Here is a code of clone() in xv6, I don't know why we need to set the value of the register pointer like this.......
int clone(void(*fcn)(void*), void *arg, void*stack){
int i, pid;
struct proc *np;
int *ustack = stack + PGSIZE - sizeof(void*);
//allocate process.
if((np=allocproc()) == 0)
return -1;
//copy process state from p
np->pgdir = proc->pgdir;
np->sz = proc->sz;
np->parent = 0;
np->pthread = proc;
*np->tf = *proc->tf;
np->ustack = stack;
//initialize stack variables
//void *stackArg, *stackRet;
//stackRet = stack + PGSIZE -2*sizeof(void*);
//*(uint *)stackRet = 0xffffffff;
//stackArg = stack + PGSIZE -sizeof(void*);
//*(uint *)stackArg = (uint)arg;
*ustack = (int) arg;
*(ustack - 1) = 0xffffffff;
*(ustack - 2) = 0xffffffff;
//Set stack pinter register
np->tf->eax = 0;
np->tf->esp = (int) ustack - sizeof(void*);
np->tf->ebp = np->tf->esp;
np->tf->eip = (int)fcn;
for(i = 0; i < NOFILE; i++) {
if(proc->ofile[i])
np->ofile[i] = filedup(proc->ofile[i]);
}
np->cwd = idup(proc->cwd);
np->state = RUNNABLE;
safestrcpy(np->name, proc->name, sizeof(proc->name));
pid = np->pid;
return pid;
}
You don't set these registers -- clone sets them for you. You need to provide a function (which clone uses to initialize ip) and a stack (which clone uses to initialize sp).

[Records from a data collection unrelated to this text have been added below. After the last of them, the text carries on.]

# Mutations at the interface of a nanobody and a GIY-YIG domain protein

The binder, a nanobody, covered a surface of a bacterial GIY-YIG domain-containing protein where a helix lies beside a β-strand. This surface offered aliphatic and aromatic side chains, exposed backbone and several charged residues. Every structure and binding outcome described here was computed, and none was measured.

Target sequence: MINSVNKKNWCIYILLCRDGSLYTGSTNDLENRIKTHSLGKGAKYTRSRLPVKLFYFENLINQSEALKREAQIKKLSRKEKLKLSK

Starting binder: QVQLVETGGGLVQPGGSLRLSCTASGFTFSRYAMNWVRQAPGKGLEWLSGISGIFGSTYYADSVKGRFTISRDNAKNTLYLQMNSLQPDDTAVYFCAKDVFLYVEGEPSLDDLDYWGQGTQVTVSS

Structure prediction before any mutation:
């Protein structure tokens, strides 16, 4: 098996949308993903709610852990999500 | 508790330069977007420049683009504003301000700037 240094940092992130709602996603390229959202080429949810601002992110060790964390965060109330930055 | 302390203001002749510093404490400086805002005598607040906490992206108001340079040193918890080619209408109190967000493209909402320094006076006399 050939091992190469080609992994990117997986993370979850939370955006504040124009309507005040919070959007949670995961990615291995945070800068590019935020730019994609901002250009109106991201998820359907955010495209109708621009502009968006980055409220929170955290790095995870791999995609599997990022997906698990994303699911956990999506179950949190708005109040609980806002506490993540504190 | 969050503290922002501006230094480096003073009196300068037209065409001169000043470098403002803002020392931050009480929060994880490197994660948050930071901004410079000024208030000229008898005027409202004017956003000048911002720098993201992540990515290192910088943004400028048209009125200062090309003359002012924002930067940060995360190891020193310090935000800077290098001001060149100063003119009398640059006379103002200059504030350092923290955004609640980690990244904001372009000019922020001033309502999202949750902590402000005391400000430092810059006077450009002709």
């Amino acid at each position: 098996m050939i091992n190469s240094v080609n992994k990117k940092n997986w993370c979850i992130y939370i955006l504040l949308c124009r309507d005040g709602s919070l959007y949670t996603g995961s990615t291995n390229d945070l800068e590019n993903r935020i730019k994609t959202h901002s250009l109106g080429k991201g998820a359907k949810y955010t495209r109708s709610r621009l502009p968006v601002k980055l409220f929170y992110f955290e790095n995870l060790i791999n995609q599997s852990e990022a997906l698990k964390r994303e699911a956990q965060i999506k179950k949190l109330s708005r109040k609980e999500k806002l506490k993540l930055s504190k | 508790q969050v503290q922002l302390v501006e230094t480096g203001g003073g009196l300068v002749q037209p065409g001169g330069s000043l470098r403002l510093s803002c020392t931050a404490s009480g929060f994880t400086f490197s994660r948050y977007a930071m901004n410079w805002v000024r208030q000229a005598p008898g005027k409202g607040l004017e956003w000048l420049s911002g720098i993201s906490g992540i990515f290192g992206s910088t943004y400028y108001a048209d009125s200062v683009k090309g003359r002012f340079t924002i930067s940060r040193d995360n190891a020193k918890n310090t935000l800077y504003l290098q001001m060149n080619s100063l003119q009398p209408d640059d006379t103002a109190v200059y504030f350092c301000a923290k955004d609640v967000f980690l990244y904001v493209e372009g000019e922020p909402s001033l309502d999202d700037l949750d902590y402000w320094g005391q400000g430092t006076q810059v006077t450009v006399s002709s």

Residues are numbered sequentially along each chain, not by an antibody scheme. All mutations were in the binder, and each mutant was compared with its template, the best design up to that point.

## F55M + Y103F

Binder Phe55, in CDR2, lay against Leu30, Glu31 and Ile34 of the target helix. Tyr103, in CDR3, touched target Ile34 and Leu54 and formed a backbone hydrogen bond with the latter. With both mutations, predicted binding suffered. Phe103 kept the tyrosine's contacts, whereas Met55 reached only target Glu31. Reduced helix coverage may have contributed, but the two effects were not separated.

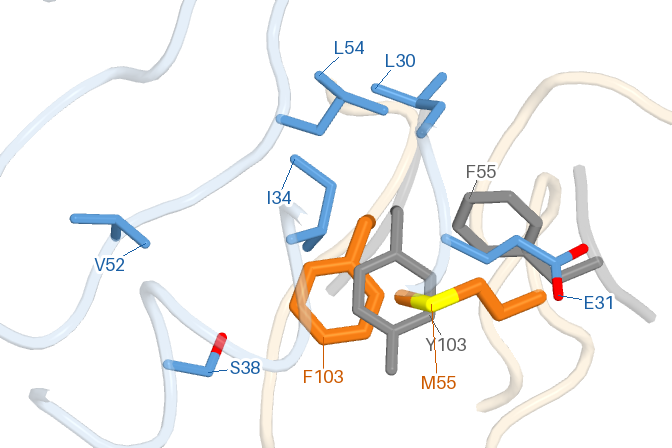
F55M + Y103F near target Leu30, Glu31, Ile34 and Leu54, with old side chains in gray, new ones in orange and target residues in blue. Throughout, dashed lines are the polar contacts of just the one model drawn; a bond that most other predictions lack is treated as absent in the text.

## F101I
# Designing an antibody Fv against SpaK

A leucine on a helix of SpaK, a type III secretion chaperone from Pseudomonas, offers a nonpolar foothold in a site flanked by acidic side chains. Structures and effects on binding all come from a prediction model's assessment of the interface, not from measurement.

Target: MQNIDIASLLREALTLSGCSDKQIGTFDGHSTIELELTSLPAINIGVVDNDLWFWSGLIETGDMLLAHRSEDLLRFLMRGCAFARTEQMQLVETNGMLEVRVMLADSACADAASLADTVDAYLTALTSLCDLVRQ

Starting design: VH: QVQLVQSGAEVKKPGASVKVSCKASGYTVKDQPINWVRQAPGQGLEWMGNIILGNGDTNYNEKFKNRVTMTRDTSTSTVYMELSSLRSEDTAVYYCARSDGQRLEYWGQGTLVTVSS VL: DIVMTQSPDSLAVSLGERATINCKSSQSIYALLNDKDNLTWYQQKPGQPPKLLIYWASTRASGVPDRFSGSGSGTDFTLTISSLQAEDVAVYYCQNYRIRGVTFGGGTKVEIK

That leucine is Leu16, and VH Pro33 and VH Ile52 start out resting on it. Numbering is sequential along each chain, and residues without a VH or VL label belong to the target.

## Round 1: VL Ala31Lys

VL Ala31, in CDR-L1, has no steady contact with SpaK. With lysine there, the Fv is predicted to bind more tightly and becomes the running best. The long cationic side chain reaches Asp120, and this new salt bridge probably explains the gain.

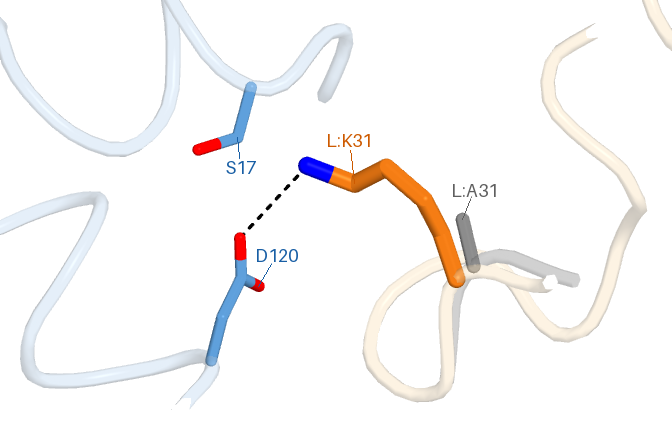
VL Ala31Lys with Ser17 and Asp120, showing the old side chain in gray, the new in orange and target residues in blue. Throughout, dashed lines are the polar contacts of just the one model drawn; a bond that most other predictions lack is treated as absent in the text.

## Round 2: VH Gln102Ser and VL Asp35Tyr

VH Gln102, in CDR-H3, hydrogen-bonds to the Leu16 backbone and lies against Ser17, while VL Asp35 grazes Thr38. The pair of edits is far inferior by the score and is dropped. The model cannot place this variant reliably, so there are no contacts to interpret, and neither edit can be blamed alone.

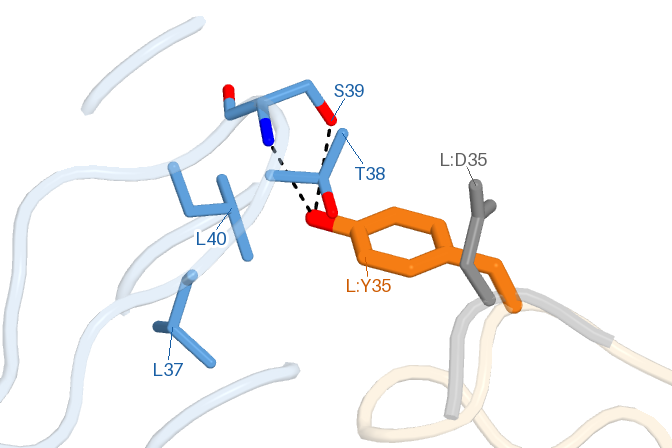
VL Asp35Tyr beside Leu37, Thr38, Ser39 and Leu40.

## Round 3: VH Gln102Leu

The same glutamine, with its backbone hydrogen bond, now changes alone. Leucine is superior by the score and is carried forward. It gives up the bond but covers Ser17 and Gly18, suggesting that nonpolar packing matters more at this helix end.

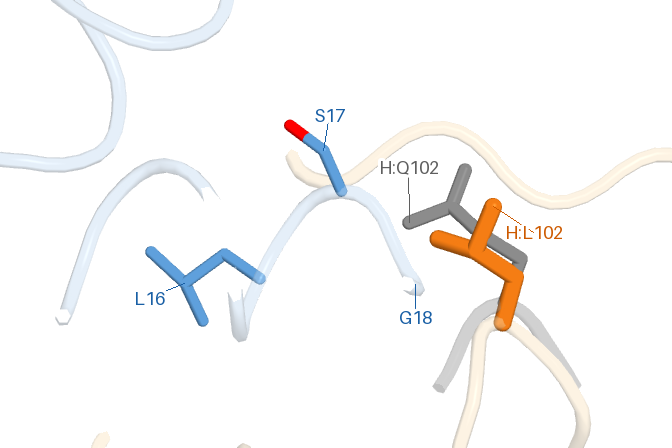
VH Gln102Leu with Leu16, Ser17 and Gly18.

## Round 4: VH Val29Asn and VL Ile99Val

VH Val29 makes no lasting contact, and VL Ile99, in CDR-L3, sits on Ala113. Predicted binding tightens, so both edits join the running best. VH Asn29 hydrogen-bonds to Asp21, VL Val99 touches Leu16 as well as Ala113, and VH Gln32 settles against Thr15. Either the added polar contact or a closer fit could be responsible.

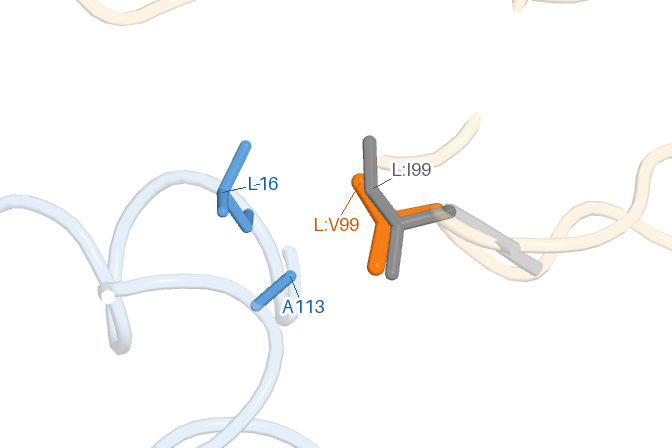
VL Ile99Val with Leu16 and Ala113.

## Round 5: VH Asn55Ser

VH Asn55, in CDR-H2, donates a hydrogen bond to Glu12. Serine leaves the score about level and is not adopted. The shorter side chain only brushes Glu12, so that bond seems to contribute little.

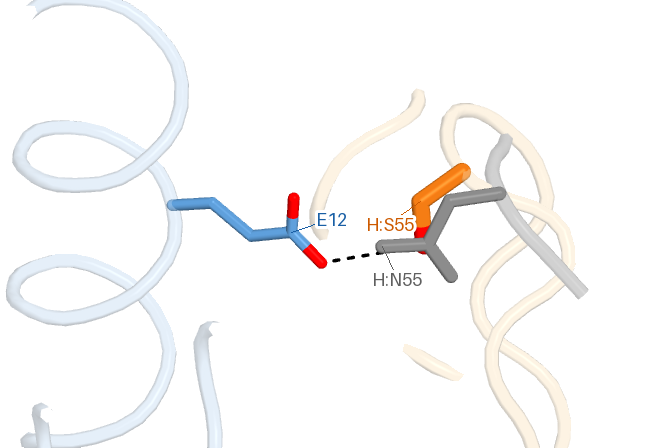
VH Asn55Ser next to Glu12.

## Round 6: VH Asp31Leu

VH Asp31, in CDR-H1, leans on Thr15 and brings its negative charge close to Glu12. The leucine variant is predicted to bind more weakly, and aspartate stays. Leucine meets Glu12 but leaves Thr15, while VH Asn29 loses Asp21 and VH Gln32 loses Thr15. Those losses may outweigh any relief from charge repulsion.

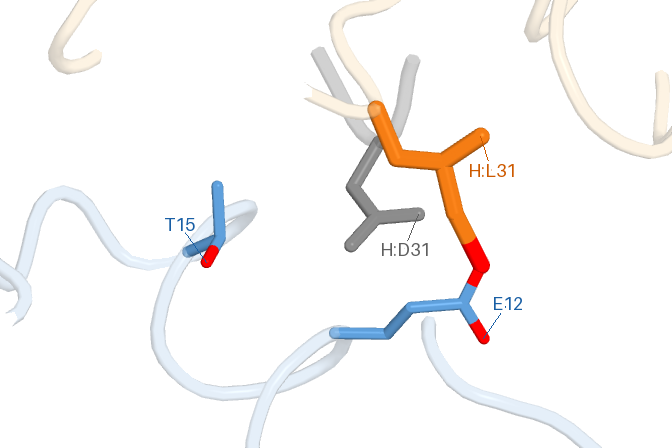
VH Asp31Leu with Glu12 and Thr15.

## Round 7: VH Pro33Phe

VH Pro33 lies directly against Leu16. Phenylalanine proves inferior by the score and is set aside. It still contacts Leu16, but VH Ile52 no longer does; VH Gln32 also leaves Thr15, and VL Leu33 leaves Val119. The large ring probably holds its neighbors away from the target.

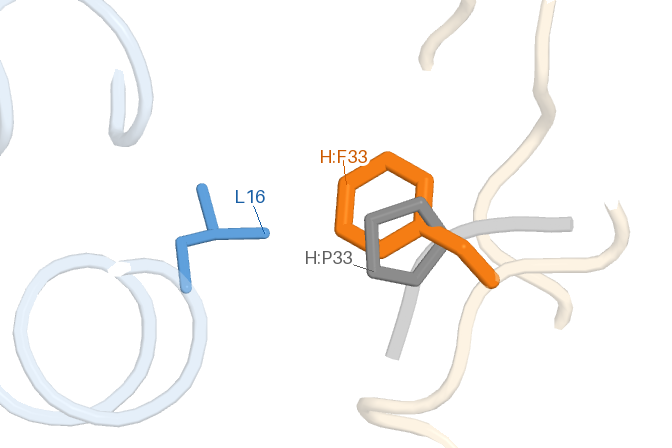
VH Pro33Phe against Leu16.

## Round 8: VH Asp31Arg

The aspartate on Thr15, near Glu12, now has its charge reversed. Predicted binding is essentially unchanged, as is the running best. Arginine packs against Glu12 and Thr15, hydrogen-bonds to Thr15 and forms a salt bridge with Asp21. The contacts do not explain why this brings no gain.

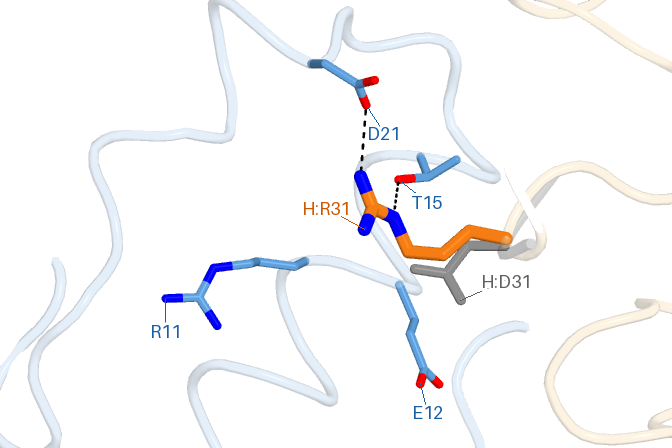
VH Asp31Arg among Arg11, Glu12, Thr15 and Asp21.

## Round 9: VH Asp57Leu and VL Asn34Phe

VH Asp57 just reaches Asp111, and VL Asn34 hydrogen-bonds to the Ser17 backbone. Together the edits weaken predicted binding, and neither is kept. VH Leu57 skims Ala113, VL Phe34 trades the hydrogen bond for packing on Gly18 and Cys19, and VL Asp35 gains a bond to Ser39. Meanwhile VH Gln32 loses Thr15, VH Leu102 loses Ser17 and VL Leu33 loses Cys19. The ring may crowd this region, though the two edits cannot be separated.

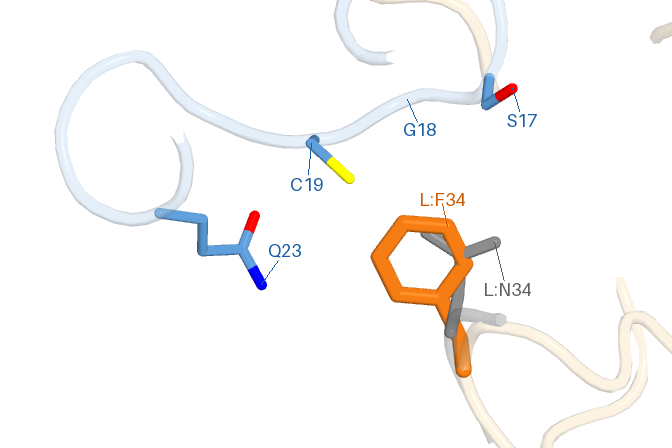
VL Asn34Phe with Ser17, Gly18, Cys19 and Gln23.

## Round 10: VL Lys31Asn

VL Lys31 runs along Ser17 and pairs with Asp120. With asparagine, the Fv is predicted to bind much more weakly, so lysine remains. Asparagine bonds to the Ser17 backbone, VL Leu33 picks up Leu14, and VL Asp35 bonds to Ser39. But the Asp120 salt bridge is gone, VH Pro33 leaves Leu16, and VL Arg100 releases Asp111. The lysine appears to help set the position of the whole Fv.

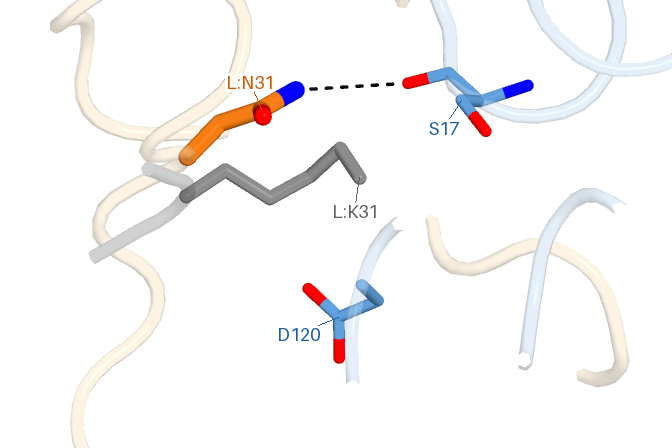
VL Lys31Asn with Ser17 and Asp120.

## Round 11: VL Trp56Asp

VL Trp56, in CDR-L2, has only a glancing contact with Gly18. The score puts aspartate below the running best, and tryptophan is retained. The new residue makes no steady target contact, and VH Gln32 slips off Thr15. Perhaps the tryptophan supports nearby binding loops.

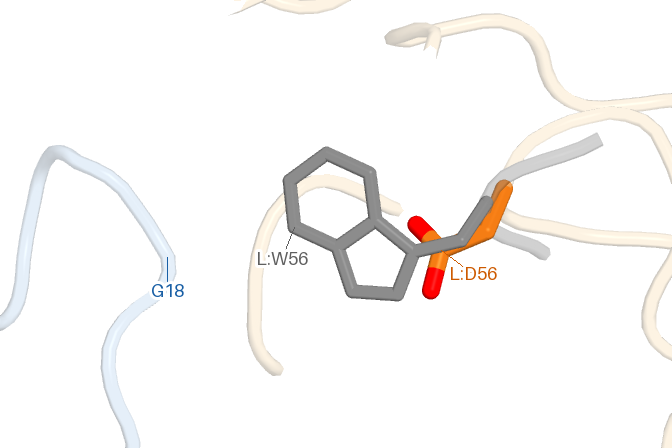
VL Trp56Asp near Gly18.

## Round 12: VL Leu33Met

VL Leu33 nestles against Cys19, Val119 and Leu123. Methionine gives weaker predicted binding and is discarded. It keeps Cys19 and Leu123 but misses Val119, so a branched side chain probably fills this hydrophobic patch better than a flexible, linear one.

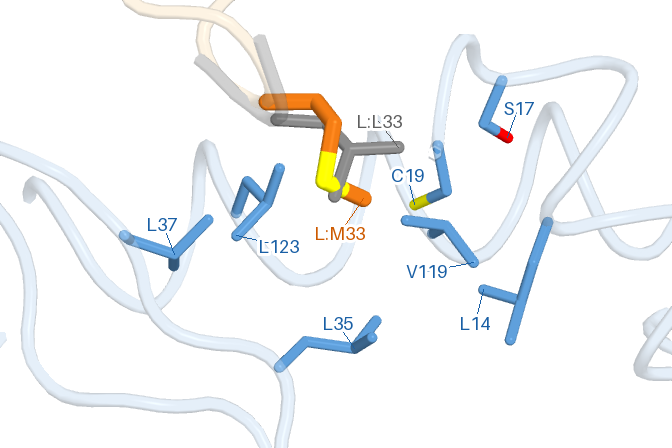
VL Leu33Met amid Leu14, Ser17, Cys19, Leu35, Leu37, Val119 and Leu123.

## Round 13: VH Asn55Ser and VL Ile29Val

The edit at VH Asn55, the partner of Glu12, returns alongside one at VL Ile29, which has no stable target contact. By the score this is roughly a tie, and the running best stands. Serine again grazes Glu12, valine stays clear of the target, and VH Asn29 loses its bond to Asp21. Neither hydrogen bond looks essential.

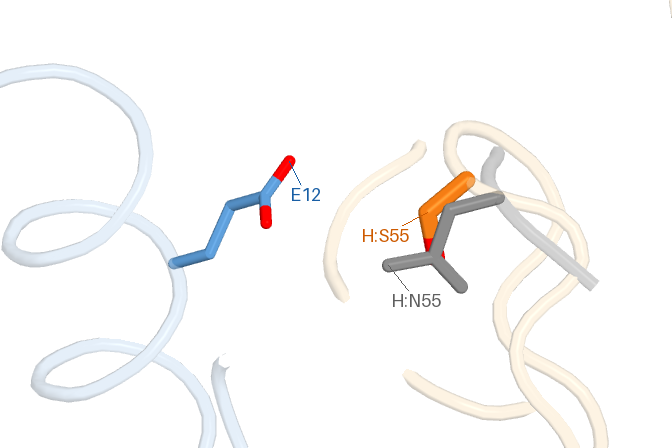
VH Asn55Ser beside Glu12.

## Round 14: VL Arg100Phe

The function pointer is pretty straight-forward (its just a C function pointer), but the stack is trickier. For the clone
implementation you show, you need to allocate some memory and provide a pointer PGSIZE
below the end of that block. Linux's clone call is similar, but slightly different (you need to provide a pointer to the end of the block). If you want to catch stack overflows, you'll need to do more work (probably allocating a read/write protected guard page below the stack).